Italy was the first country in Europe to implement lockdown, so what can we learn from the country’s attempt to impose restrictions to stamp out Covid-19? And what does Italy’s experience of finding a path out of lockdown teach Britain as it emerges out of lockdown itself?
Ten towns in the province of Lodi, Lombardy, and one town in Veneto were designated areas or ‘red zones’ on 23 February 2020: two days after the first Covid-19 death and three days after the identification of the first autochthonous case of Covid-19 (i.e. a case which could not be linked to contact with outsiders). By the time Italy’s prime minister Giuseppe Conte announced the complete national lockdown – the ‘orange zone’ – on the 11 of March, there were 12,482 cases and 827 deaths. In a progressively attenuated form lockdown continues to this day.
The lack of pandemic preparedness against a backdrop of media-fuelled hysteria due to the initial explosive nature of the European pandemic reflected the decisions taken. Whatever we may think of the wisdom and the impact of such drastic measures, now is not the time to point fingers and blame politicians for making difficult decisions in times of unforeseen crisis. We should look at what has changed. And ask questions of whether another generalised or local lockdowns is justified by our current situation and how prepared we are for a future outbreak.
After eight weeks of restrictions, the lockdown in Italy was eased on 4 May. Italians emerged cautiously. In small numbers, Italians visited their relatives; factories and building sites opened, but schools and churches remained closed. Most were preoccupied with tasting the first bar-made coffee in months. By June, anxieties were easing: cases were down to only 200 a day. However the social custom of embracing and shaking hands with friends, fundamental to the Italian way of life had dissipated in a short period of time.
Through the summer ‘weak positives’ cases (i.e. where only a small amount of the virus was detected) increased, but admissions and deaths continued to fall. It appeared that those who tested positive had fewer viruses in their bodies.
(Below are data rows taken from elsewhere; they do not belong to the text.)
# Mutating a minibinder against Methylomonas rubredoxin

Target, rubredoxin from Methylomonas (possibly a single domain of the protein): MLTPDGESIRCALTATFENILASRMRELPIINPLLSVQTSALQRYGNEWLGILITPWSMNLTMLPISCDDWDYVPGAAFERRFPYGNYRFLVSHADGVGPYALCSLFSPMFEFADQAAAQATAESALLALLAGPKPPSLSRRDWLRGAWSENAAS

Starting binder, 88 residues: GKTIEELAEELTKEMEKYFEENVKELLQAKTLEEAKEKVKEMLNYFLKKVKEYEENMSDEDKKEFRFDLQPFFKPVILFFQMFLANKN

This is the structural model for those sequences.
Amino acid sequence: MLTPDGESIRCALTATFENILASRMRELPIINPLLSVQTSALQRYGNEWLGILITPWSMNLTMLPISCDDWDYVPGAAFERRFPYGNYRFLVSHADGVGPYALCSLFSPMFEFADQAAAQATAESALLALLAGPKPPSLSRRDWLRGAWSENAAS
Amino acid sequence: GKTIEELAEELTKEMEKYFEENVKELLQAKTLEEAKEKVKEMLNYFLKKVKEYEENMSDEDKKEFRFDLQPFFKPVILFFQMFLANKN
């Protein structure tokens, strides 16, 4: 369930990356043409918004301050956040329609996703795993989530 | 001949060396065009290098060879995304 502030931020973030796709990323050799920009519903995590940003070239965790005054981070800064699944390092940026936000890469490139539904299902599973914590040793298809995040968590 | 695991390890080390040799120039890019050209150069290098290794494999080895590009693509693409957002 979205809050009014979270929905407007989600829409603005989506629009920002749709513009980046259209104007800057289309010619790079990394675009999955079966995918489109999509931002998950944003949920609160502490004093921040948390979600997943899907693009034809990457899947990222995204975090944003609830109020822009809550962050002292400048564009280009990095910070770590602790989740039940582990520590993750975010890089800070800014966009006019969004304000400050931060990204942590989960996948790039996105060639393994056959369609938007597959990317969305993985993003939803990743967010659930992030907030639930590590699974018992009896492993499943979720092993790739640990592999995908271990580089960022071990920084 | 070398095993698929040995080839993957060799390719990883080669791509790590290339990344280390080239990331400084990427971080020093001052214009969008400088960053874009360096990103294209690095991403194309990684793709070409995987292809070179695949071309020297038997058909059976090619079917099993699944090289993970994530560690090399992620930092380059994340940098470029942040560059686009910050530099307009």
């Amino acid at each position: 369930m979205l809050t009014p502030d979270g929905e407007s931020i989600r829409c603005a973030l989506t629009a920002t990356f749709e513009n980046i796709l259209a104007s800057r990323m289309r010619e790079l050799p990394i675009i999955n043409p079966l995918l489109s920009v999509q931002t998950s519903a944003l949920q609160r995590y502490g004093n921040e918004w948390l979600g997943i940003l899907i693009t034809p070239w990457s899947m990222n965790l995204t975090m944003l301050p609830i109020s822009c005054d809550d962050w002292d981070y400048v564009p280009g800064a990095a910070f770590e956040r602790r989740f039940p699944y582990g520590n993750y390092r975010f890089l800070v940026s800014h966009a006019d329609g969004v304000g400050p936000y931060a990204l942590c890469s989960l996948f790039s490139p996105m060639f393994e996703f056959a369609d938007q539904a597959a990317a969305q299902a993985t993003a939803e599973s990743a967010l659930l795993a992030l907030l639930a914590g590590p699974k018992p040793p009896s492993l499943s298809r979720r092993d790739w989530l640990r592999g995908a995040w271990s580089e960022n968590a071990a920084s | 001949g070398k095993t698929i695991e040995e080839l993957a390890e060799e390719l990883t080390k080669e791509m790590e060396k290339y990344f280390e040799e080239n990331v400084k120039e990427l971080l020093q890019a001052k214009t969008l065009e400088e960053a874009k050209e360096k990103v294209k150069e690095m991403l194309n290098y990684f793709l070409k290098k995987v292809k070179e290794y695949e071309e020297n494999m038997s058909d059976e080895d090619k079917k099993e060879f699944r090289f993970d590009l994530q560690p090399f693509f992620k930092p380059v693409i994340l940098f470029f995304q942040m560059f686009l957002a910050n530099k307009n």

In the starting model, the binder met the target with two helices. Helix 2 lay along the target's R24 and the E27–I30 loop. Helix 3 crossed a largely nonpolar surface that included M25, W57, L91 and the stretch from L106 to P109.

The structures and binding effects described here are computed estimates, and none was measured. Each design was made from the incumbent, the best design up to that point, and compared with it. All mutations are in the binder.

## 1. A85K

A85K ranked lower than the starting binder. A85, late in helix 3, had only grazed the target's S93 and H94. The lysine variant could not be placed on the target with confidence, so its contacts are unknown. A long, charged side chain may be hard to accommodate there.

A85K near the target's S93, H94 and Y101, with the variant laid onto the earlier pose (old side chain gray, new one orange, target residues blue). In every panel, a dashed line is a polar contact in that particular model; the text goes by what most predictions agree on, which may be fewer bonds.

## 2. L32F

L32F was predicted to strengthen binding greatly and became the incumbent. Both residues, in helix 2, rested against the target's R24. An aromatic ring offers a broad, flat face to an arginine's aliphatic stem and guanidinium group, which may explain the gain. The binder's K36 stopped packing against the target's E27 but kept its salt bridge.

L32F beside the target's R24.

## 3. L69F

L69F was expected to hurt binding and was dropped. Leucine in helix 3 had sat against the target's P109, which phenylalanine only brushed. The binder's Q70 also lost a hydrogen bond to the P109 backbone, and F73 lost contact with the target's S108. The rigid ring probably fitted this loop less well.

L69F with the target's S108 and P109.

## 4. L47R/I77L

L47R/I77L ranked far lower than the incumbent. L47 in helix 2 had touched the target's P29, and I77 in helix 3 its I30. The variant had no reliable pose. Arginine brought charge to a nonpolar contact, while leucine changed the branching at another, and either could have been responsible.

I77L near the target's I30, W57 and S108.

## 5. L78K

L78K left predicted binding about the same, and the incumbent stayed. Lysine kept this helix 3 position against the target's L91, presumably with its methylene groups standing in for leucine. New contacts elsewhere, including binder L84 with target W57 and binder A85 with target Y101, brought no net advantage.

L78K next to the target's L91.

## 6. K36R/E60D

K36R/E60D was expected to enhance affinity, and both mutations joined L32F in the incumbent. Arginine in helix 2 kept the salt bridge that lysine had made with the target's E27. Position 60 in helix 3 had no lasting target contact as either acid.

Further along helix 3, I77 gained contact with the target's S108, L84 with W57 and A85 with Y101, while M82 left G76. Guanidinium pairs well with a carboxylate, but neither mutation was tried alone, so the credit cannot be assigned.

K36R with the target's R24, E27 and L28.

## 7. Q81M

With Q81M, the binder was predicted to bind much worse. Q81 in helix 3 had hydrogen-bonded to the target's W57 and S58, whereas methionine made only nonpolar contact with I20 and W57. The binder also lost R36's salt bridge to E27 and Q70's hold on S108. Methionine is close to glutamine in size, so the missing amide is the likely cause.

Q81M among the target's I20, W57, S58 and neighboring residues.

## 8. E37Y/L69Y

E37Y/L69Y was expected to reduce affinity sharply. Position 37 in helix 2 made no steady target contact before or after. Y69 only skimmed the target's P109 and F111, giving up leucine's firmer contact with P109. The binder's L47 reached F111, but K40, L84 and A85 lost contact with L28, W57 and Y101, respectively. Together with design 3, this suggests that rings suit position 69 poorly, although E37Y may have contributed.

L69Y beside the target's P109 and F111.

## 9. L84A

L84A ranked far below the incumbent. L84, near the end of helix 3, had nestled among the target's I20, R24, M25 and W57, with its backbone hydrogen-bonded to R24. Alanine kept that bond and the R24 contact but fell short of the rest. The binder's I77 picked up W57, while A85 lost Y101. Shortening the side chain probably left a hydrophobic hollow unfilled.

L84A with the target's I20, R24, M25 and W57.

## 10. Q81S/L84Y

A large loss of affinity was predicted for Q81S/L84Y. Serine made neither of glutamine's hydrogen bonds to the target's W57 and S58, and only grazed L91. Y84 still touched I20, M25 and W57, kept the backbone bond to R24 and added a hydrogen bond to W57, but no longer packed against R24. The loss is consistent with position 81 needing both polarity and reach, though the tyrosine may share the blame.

In Lombardy, the proportion of weak positives was around 50 per cent of the total cases and the proportion is increasing. Admissions in the region were few and far between and deaths thankfully ever rarer.
Understanding the role of ‘weak positives’ and the threat posed by them is vital to answering the question of what happens next. Unpublished Italian evidence suggests less than three per cent are infectious. Fourteen other studiesof the relationship between infectivity and PCR results point in the same direction. However the impact of announcing a number of new ‘positives’ continues to arouse public fear.
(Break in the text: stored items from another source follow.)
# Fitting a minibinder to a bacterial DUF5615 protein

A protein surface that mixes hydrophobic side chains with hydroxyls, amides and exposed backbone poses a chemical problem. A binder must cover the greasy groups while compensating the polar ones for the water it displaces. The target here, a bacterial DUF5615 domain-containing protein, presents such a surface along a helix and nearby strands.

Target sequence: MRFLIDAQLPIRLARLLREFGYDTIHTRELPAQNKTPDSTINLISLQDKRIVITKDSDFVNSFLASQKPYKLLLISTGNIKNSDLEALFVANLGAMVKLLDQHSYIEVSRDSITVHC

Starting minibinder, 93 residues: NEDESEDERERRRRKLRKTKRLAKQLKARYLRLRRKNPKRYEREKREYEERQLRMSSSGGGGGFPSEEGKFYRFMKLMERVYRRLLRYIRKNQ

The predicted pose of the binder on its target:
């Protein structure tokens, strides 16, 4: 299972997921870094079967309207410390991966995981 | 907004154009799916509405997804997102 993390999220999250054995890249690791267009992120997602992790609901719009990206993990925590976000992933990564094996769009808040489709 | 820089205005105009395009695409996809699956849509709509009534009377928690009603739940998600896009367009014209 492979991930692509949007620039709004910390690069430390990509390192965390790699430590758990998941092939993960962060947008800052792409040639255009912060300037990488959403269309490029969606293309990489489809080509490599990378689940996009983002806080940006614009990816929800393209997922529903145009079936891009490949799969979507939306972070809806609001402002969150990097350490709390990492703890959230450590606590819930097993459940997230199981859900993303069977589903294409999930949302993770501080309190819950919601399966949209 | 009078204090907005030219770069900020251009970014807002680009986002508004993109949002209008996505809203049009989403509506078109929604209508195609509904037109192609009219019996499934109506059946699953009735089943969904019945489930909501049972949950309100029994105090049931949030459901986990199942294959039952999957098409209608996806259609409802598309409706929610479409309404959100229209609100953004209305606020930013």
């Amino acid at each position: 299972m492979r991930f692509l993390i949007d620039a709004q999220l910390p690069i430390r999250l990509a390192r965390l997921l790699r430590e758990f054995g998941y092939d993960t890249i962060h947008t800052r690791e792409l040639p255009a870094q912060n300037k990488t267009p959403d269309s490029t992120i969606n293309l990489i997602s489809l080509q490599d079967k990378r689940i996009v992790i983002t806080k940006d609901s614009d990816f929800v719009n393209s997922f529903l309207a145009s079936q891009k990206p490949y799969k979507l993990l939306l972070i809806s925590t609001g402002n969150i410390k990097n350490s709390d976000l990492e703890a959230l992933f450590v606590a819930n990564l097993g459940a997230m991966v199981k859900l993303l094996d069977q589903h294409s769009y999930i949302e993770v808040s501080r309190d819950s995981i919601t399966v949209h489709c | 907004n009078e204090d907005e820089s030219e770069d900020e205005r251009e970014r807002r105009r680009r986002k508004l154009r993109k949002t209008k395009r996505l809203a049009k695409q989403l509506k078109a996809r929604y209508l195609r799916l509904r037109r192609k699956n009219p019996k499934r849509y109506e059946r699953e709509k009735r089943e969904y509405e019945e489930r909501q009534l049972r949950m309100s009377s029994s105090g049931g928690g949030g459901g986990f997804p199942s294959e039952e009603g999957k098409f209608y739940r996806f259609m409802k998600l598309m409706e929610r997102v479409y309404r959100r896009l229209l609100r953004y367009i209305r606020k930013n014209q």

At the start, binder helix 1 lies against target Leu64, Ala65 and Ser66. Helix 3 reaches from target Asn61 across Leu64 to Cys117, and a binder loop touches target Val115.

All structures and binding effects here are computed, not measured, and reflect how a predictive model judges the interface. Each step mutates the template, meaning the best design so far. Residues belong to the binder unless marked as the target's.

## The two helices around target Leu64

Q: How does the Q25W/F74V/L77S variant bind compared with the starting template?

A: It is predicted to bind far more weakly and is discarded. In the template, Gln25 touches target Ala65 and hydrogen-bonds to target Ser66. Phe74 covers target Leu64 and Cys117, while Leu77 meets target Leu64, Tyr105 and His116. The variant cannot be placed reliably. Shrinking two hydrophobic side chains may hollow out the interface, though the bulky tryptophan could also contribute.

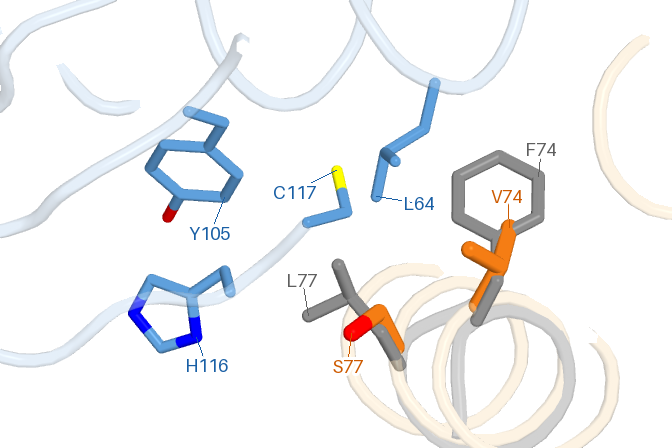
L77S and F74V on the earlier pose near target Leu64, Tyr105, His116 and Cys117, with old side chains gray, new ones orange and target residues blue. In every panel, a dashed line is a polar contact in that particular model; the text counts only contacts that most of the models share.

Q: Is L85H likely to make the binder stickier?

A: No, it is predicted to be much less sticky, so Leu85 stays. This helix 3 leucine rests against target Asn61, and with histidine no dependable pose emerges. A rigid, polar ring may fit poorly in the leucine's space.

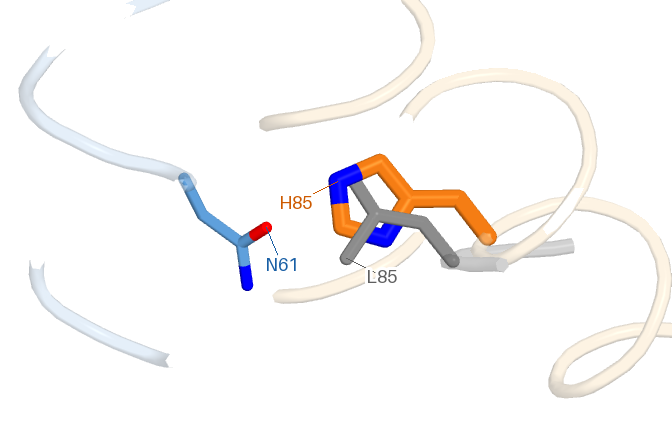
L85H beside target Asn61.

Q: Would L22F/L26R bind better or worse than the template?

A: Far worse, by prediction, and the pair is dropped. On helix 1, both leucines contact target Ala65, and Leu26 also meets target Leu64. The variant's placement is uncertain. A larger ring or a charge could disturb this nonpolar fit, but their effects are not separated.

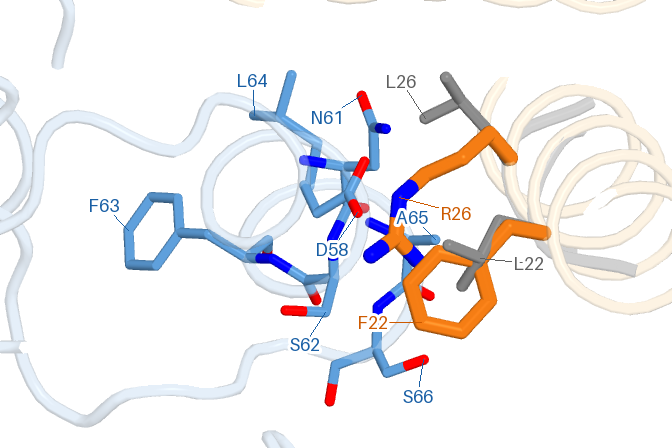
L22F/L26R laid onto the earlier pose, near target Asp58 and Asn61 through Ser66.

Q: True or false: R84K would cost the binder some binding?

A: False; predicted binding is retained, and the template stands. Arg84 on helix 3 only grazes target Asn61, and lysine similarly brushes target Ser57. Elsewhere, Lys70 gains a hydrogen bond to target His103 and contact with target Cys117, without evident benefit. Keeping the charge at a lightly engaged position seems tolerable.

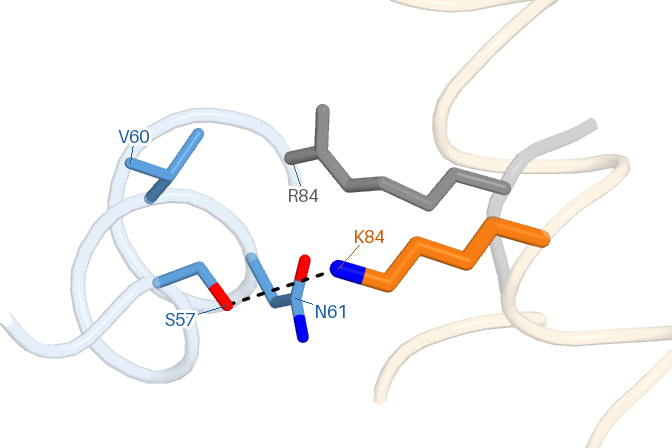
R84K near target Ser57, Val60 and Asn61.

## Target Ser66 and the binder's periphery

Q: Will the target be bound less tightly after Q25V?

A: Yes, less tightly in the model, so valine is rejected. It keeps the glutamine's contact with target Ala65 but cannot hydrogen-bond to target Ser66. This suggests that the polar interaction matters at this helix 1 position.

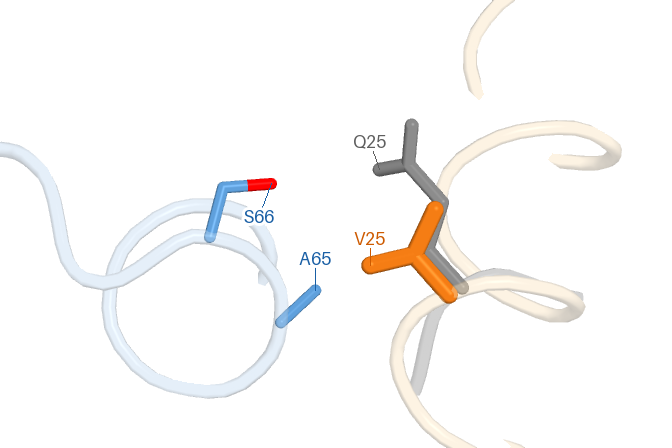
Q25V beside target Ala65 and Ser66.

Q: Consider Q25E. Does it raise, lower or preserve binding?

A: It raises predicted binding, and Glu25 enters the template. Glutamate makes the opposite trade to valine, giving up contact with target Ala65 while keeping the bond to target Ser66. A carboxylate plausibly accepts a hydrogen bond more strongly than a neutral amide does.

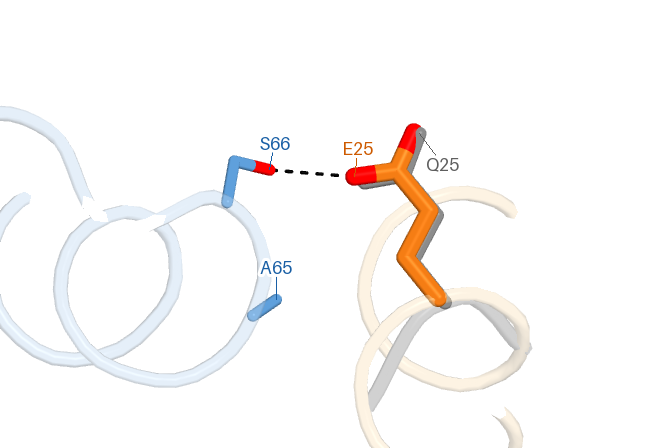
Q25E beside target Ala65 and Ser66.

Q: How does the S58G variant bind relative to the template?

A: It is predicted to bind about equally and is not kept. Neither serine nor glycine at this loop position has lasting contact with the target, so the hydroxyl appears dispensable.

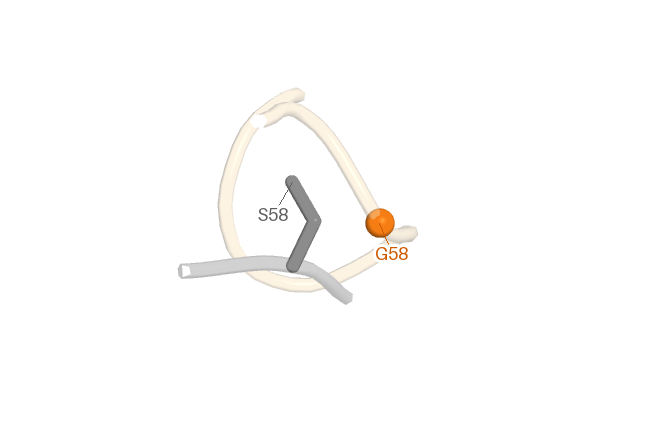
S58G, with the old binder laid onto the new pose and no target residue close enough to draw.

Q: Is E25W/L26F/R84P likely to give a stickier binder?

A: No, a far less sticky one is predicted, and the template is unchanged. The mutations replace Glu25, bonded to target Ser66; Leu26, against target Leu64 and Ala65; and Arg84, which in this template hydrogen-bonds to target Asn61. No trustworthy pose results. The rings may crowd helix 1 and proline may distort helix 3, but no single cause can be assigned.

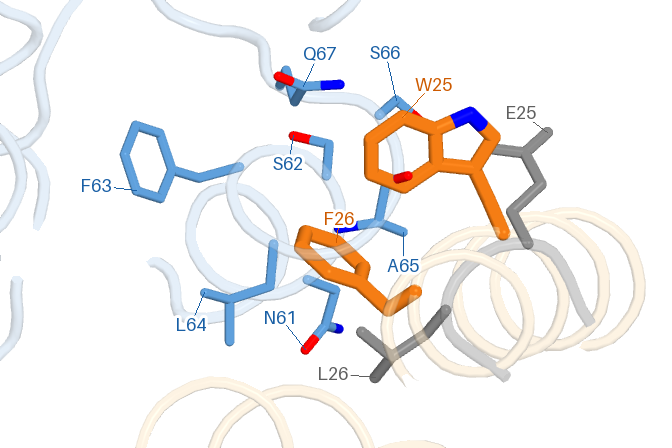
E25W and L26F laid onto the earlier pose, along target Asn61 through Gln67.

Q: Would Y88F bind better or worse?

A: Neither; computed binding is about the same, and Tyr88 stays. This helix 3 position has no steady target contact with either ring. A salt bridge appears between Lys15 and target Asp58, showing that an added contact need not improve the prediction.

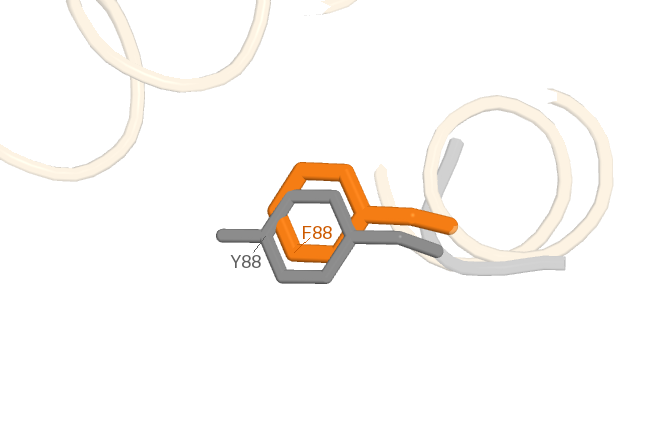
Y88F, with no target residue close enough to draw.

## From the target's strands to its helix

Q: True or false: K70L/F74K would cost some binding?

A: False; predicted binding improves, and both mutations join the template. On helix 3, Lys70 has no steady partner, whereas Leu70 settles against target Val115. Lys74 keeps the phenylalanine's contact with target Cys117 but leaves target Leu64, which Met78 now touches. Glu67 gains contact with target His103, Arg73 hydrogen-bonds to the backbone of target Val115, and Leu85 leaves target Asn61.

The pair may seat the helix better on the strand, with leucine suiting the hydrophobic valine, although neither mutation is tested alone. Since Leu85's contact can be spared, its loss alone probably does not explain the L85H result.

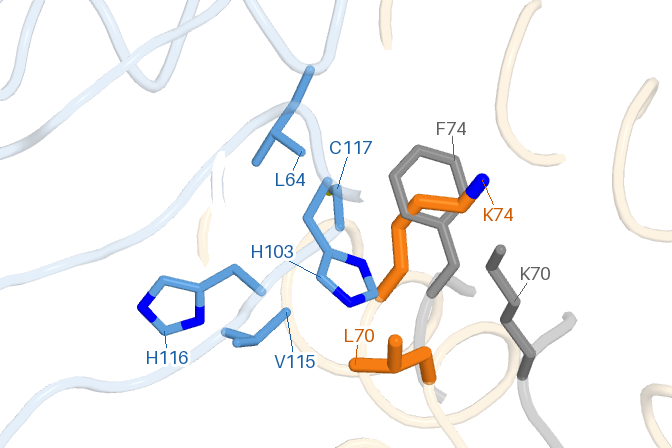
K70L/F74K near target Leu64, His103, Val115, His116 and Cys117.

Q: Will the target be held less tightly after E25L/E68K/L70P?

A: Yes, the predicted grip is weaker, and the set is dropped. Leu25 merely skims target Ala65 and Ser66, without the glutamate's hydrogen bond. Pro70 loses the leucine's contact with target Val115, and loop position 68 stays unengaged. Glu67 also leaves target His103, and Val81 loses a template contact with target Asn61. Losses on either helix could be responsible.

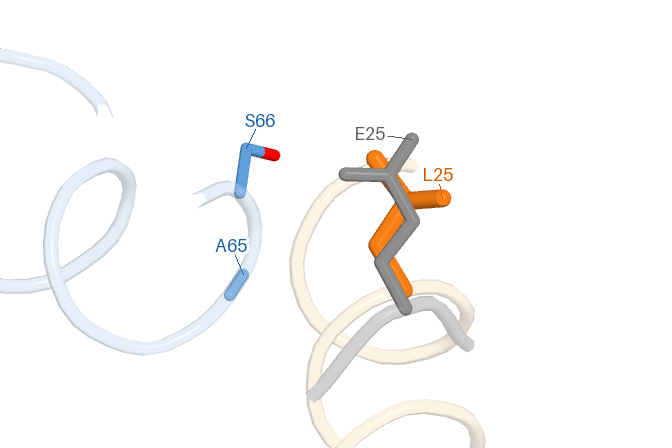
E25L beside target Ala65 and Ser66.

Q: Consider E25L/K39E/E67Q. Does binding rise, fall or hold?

Imported cases and the role of asymptomatic people partly explain the continued circulation of endemic viruses. Purely announcing new ‘positives’ tells us very little. A reliable test would inform us of whether a ‘positive’ case is infectious, with a reasonable degree of certainty.
In August, cases have risen, testing is on the increase. The government, scarred from the effects of early March, swiftly instigated restrictions. Nightclubs have closed, face masks are mandatory in crowded areas. Yet amidst these rushed decisions to reimpose restrictions, there is little we know for certain. There is no universally accepted case definition of what constitutes Covid-19, given that one person’s illness can be different from another’s (as ‘weak positive’ results indicate, the level of the virus detected can vary substantially).
As a result, the number of cases should not be the main driver of future lockdowns. Italian wine has been turned into hand gel; tourists have gone missing; churches, while open, are sparsely attended. The Italian way of life may have just changed forever. Our memories soon fade, but we need to remember the context in which lockdowns were first used. A Lombardy-type situation may arise again, but cogent decisions can only be made if we know what we are doing.